Collection entries:
<<<<
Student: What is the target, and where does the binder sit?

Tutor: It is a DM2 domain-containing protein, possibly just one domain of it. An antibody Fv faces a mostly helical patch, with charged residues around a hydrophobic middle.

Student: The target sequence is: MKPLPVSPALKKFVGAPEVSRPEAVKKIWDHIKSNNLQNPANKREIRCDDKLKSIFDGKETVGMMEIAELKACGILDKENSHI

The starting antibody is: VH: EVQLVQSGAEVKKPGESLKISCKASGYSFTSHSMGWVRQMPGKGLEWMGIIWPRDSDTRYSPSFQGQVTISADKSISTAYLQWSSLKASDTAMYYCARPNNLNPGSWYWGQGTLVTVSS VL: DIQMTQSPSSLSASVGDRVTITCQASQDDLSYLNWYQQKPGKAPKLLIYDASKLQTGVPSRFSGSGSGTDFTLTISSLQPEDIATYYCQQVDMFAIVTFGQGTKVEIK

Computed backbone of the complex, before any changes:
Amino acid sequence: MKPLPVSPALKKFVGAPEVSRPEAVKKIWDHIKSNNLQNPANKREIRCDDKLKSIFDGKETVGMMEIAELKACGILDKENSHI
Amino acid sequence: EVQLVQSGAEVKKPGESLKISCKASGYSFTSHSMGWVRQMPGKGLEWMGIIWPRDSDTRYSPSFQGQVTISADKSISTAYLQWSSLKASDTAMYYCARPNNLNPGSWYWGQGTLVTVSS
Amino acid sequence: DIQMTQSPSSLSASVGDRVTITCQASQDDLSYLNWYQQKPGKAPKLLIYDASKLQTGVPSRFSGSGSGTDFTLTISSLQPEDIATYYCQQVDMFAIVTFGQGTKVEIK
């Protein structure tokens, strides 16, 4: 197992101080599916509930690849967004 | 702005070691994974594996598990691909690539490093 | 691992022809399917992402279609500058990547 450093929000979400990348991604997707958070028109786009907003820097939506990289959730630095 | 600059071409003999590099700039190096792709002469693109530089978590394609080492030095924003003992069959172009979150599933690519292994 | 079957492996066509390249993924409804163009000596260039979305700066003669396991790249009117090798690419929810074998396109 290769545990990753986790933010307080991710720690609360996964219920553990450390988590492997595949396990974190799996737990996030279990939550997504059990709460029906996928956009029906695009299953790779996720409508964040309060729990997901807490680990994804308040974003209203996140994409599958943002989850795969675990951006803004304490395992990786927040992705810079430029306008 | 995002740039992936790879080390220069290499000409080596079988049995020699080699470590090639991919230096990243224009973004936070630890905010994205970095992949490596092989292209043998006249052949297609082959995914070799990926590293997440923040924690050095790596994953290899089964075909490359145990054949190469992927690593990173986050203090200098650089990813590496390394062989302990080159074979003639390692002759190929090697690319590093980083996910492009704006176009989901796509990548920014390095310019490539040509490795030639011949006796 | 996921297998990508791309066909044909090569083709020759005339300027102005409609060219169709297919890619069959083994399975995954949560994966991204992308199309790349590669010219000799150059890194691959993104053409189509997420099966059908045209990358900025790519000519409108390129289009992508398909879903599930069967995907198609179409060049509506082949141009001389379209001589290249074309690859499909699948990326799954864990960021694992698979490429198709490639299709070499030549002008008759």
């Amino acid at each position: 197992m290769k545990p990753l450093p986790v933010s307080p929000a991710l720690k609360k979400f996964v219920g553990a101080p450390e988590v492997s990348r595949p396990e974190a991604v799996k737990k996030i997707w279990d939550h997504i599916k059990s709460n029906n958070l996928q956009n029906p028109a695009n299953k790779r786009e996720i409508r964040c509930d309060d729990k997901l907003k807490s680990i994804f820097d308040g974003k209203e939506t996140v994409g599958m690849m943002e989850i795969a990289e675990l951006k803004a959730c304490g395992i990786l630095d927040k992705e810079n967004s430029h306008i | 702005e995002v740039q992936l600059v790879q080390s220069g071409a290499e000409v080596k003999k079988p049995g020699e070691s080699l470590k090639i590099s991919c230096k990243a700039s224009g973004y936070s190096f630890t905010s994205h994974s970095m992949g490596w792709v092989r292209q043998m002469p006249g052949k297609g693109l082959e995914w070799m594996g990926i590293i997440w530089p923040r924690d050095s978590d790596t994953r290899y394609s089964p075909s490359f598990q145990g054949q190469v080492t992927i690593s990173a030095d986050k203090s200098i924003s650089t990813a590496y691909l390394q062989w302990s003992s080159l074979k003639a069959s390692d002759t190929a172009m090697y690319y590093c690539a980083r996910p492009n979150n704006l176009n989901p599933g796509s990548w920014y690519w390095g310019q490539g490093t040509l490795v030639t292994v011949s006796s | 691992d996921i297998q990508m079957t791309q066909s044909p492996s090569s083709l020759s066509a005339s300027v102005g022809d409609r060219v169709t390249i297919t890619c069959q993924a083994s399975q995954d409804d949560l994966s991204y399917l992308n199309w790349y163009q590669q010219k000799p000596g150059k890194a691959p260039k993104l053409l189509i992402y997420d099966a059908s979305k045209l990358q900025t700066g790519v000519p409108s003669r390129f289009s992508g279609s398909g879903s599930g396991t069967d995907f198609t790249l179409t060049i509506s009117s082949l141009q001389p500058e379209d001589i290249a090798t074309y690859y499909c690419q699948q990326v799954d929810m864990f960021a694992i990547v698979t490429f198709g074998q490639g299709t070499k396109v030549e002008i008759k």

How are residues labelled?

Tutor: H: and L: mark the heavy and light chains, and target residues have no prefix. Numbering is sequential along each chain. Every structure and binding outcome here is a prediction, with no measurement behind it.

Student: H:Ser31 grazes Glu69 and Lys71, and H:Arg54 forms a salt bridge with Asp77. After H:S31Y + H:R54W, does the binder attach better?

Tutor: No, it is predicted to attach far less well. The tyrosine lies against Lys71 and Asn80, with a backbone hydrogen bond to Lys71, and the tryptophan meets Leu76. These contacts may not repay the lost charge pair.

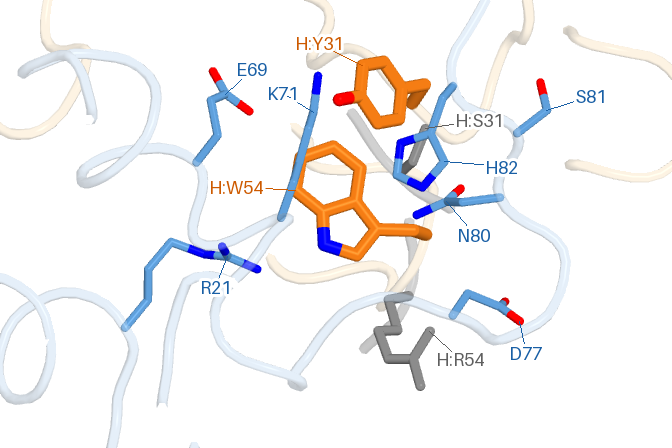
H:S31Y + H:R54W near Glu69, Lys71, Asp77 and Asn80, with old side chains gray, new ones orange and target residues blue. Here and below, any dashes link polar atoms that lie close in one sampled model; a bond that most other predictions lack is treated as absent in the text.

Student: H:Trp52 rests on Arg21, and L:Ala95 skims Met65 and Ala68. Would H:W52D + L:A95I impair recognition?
>>>>
# Task requirements
Nothing but the lines from the start of the data through the line holding "Student: The target" should be restated, and each one exactly.

# Response to the exercise
Student: What is the target, and where does the binder sit?

Tutor: It is a DM2 domain-containing protein, possibly just one domain of it. An antibody Fv faces a mostly helical patch, with charged residues around a hydrophobic middle.

Student: The target sequence is: MKPLPVSPALKKFVGAPEVSRPEAVKKIWDHIKSNNLQNPANKREIRCDDKLKSIFDGKETVGMMEIAELKACGILDKENSHI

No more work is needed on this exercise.